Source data
————

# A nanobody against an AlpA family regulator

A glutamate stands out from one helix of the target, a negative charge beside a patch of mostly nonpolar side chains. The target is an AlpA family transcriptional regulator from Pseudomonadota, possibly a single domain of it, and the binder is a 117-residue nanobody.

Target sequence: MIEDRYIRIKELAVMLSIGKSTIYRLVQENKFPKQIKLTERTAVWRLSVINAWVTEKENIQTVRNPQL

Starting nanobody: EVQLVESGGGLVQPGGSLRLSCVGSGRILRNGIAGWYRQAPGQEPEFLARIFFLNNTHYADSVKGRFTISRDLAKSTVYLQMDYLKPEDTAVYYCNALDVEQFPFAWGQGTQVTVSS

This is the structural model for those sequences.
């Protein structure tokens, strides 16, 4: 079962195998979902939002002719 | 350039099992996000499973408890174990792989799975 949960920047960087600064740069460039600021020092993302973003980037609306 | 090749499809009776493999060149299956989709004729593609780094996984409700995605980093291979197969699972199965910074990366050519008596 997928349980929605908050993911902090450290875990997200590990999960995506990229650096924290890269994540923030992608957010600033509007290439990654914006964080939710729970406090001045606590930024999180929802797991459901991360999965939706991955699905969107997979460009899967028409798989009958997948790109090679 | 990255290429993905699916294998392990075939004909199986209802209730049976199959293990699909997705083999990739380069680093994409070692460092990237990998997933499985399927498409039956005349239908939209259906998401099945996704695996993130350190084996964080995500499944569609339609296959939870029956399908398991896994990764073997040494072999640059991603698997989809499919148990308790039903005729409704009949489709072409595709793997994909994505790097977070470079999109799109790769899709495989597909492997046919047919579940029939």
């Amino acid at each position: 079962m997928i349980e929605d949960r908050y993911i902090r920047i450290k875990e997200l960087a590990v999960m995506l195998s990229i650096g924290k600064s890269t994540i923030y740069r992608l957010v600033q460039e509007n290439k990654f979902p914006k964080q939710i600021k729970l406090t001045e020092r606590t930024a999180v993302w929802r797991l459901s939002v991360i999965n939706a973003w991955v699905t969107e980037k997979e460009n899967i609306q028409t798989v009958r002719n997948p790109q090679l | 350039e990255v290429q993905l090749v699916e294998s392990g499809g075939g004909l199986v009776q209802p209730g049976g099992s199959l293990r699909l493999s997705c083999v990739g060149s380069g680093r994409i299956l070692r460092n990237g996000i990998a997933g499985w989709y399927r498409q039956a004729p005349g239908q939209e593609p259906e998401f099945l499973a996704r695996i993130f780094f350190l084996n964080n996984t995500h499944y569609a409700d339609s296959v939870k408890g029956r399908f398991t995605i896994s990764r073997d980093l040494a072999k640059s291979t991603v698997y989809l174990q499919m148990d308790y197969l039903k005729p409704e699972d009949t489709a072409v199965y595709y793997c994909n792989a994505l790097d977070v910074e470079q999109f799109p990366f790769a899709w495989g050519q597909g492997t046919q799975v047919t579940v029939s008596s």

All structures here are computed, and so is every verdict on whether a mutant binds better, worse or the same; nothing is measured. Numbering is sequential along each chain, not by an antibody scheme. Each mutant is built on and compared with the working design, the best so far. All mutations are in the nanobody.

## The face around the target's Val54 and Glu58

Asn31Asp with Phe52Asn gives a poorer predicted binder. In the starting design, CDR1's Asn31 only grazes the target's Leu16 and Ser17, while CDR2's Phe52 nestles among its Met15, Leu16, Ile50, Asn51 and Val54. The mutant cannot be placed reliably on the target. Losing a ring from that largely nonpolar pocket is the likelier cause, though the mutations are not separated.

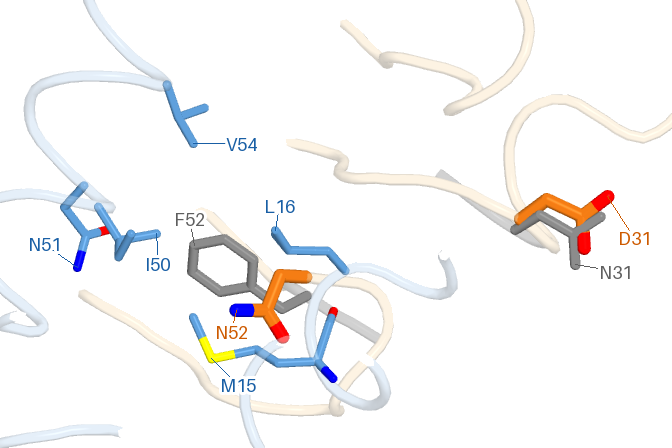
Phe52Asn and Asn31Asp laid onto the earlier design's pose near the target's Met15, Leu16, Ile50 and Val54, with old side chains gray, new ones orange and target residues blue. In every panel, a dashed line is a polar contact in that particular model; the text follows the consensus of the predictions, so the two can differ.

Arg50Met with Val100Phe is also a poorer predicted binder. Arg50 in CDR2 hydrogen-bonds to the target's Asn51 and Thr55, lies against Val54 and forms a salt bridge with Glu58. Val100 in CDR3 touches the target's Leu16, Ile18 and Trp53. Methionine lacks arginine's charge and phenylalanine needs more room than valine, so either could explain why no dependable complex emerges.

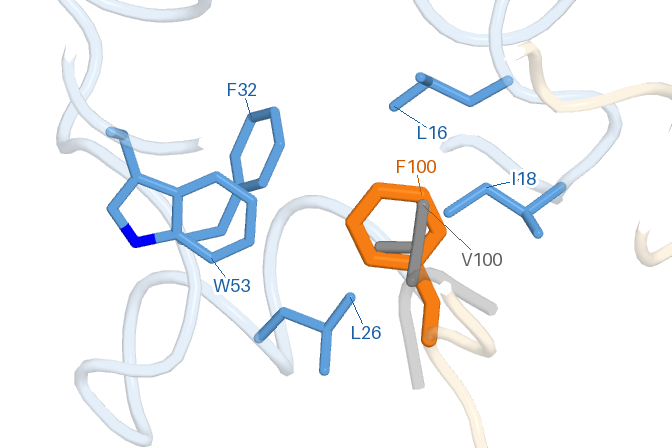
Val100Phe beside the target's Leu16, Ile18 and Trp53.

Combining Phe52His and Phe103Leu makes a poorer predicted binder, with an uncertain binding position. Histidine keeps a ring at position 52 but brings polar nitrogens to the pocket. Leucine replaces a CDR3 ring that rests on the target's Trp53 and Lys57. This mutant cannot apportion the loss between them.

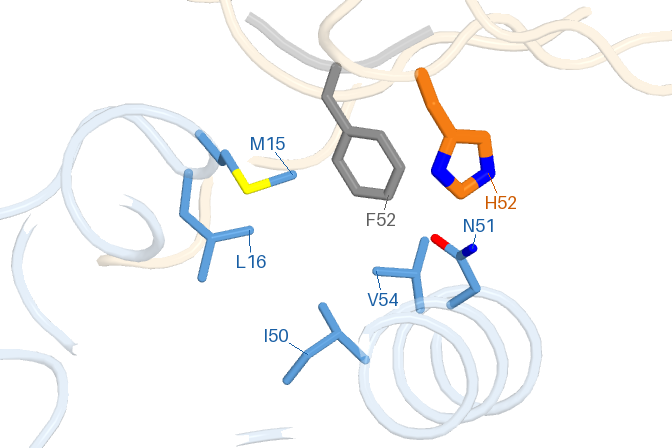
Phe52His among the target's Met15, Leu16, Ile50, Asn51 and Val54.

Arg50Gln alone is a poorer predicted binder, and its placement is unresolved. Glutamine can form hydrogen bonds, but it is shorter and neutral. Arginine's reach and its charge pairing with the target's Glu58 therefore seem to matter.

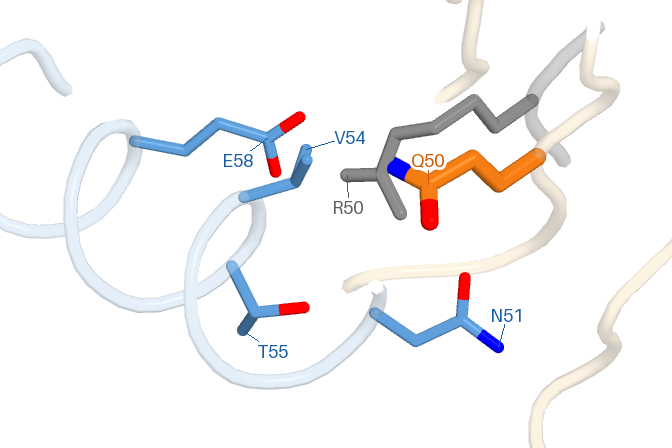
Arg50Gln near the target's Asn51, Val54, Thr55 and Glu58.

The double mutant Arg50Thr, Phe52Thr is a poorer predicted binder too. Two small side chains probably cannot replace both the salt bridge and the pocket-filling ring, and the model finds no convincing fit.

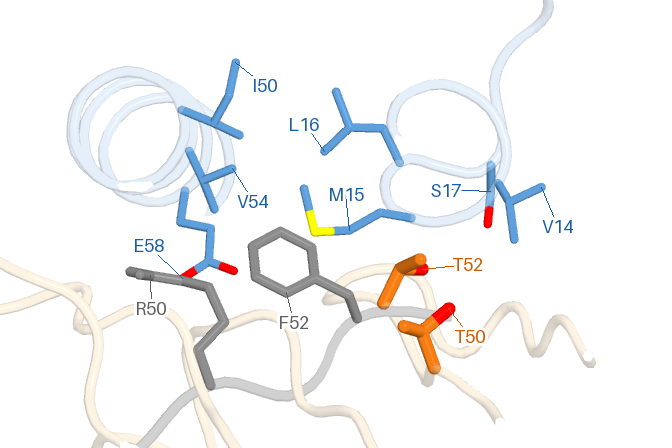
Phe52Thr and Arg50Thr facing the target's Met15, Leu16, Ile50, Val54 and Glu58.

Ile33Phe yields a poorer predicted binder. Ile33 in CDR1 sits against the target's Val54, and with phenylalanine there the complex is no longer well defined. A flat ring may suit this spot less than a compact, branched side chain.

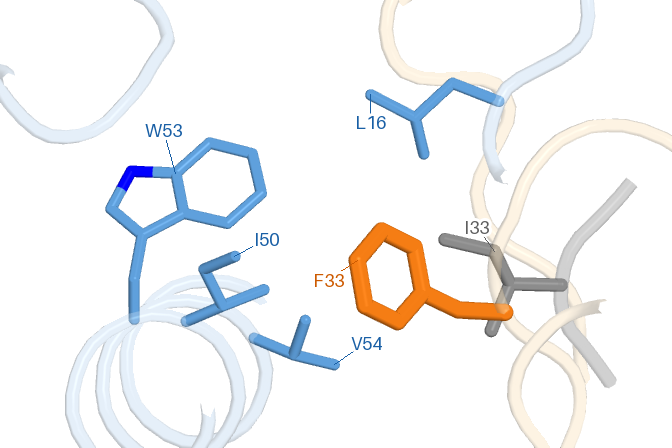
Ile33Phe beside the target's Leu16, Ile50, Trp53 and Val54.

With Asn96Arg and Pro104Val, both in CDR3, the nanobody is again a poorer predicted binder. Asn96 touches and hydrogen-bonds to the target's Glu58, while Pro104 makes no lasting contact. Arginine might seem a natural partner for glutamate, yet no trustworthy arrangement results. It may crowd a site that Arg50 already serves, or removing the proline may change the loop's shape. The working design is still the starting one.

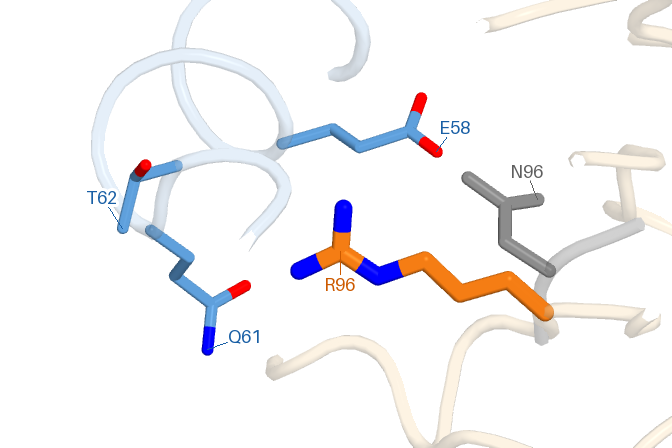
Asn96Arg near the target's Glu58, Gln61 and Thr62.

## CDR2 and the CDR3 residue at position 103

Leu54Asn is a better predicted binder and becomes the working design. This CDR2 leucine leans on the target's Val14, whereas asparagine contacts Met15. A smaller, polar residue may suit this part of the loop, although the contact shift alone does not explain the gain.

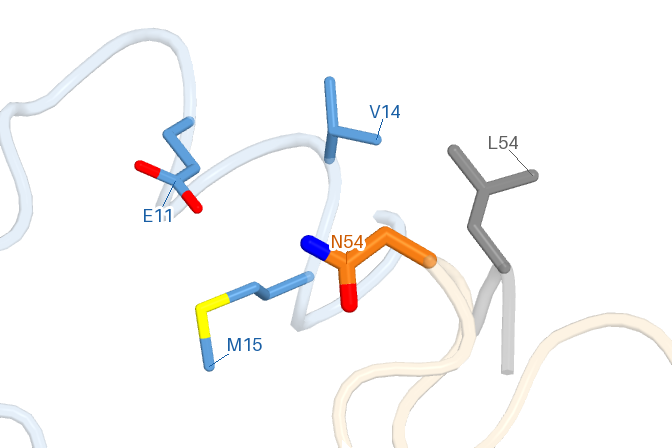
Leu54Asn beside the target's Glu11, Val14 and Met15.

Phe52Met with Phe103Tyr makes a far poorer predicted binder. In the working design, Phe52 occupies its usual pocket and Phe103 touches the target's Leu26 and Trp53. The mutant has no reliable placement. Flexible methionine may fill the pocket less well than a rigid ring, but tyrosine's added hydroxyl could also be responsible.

————

**WHAT THE EXERCISE ASKS**
Quote the data above from the line containing "Val100Phe beside the" to the line containing "Combining Phe52His and", inclusive, and stop.

**EXERCISE ANSWER**
Val100Phe beside the target's Leu16, Ile18 and Trp53.

Combining Phe52His and Phe103Leu makes a poorer predicted binder, with an uncertain binding position. Histidine keeps a ring at position 52 but brings polar nitrogens to the pocket. Leucine replaces a CDR3 ring that rests on the target's Trp53 and Lys57. This mutant cannot apportion the loss between them.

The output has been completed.